#### AIM OF THE TASK:
Give the data below again exactly, and drop each picture from it.

#### STUDY MATERIAL:
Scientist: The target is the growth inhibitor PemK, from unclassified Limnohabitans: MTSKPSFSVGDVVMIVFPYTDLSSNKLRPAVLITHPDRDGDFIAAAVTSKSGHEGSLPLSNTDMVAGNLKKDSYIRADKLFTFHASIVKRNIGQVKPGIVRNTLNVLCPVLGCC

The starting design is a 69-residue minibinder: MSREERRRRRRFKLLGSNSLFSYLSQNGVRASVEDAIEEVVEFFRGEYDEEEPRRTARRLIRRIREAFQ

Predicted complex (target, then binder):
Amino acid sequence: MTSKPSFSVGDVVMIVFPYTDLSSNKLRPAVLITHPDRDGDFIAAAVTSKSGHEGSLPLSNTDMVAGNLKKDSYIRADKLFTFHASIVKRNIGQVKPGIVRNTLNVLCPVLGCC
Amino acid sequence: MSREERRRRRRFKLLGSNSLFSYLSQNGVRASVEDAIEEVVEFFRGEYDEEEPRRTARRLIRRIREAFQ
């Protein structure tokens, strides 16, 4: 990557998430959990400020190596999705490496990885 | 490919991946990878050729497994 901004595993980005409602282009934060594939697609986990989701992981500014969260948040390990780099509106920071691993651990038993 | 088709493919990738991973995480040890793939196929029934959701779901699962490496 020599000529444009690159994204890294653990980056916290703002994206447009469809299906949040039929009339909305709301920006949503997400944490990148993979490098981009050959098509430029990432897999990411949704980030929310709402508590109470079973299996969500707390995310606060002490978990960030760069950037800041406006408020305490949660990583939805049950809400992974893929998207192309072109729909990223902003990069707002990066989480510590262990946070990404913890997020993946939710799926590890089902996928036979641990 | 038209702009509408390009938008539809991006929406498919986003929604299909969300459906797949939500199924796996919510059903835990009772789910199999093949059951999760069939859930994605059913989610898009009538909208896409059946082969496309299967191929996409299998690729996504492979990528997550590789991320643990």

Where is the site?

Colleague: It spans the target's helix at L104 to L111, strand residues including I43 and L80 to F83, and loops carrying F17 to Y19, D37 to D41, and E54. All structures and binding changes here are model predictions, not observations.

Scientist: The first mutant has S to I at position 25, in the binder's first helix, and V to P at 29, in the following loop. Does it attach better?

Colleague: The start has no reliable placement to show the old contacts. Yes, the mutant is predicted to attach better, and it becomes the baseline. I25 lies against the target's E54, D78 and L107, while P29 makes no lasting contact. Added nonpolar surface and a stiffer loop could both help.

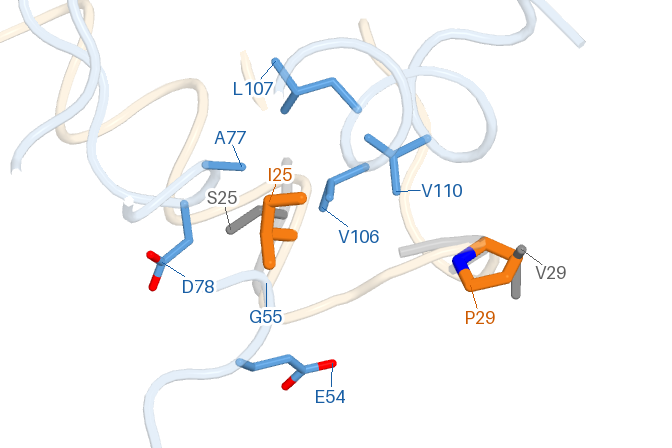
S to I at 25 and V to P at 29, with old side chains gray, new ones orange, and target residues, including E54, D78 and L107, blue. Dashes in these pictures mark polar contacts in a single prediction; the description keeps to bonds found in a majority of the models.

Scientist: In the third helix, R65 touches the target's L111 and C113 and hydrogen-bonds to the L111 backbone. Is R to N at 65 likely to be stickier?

#### RESPONSE BELOW:
Scientist: The target is the growth inhibitor PemK, from unclassified Limnohabitans: MTSKPSFSVGDVVMIVFPYTDLSSNKLRPAVLITHPDRDGDFIAAAVTSKSGHEGSLPLSNTDMVAGNLKKDSYIRADKLFTFHASIVKRNIGQVKPGIVRNTLNVLCPVLGCC

The starting design is a 69-residue minibinder: MSREERRRRRRFKLLGSNSLFSYLSQNGVRASVEDAIEEVVEFFRGEYDEEEPRRTARRLIRRIREAFQ

Predicted complex (target, then binder):
Amino acid sequence: MTSKPSFSVGDVVMIVFPYTDLSSNKLRPAVLITHPDRDGDFIAAAVTSKSGHEGSLPLSNTDMVAGNLKKDSYIRADKLFTFHASIVKRNIGQVKPGIVRNTLNVLCPVLGCC
Amino acid sequence: MSREERRRRRRFKLLGSNSLFSYLSQNGVRASVEDAIEEVVEFFRGEYDEEEPRRTARRLIRRIREAFQ
């Protein structure tokens, strides 16, 4: 990557998430959990400020190596999705490496990885 | 490919991946990878050729497994 901004595993980005409602282009934060594939697609986990989701992981500014969260948040390990780099509106920071691993651990038993 | 088709493919990738991973995480040890793939196929029934959701779901699962490496 020599000529444009690159994204890294653990980056916290703002994206447009469809299906949040039929009339909305709301920006949503997400944490990148993979490098981009050959098509430029990432897999990411949704980030929310709402508590109470079973299996969500707390995310606060002490978990960030760069950037800041406006408020305490949660990583939805049950809400992974893929998207192309072109729909990223902003990069707002990066989480510590262990946070990404913890997020993946939710799926590890089902996928036979641990 | 038209702009509408390009938008539809991006929406498919986003929604299909969300459906797949939500199924796996919510059903835990009772789910199999093949059951999760069939859930994605059913989610898009009538909208896409059946082969496309299967191929996409299998690729996504492979990528997550590789991320643990």

Where is the site?

Colleague: It spans the target's helix at L104 to L111, strand residues including I43 and L80 to F83, and loops carrying F17 to Y19, D37 to D41, and E54. All structures and binding changes here are model predictions, not observations.

Scientist: The first mutant has S to I at position 25, in the binder's first helix, and V to P at 29, in the following loop. Does it attach better?

Colleague: The start has no reliable placement to show the old contacts. Yes, the mutant is predicted to attach better, and it becomes the baseline. I25 lies against the target's E54, D78 and L107, while P29 makes no lasting contact. Added nonpolar surface and a stiffer loop could both help.

S to I at 25 and V to P at 29, with old side chains gray, new ones orange, and target residues, including E54, D78 and L107, blue. Dashes in these pictures mark polar contacts in a single prediction; the description keeps to bonds found in a majority of the models.

Scientist: In the third helix, R65 touches the target's L111 and C113 and hydrogen-bonds to the L111 backbone. Is R to N at 65 likely to be stickier?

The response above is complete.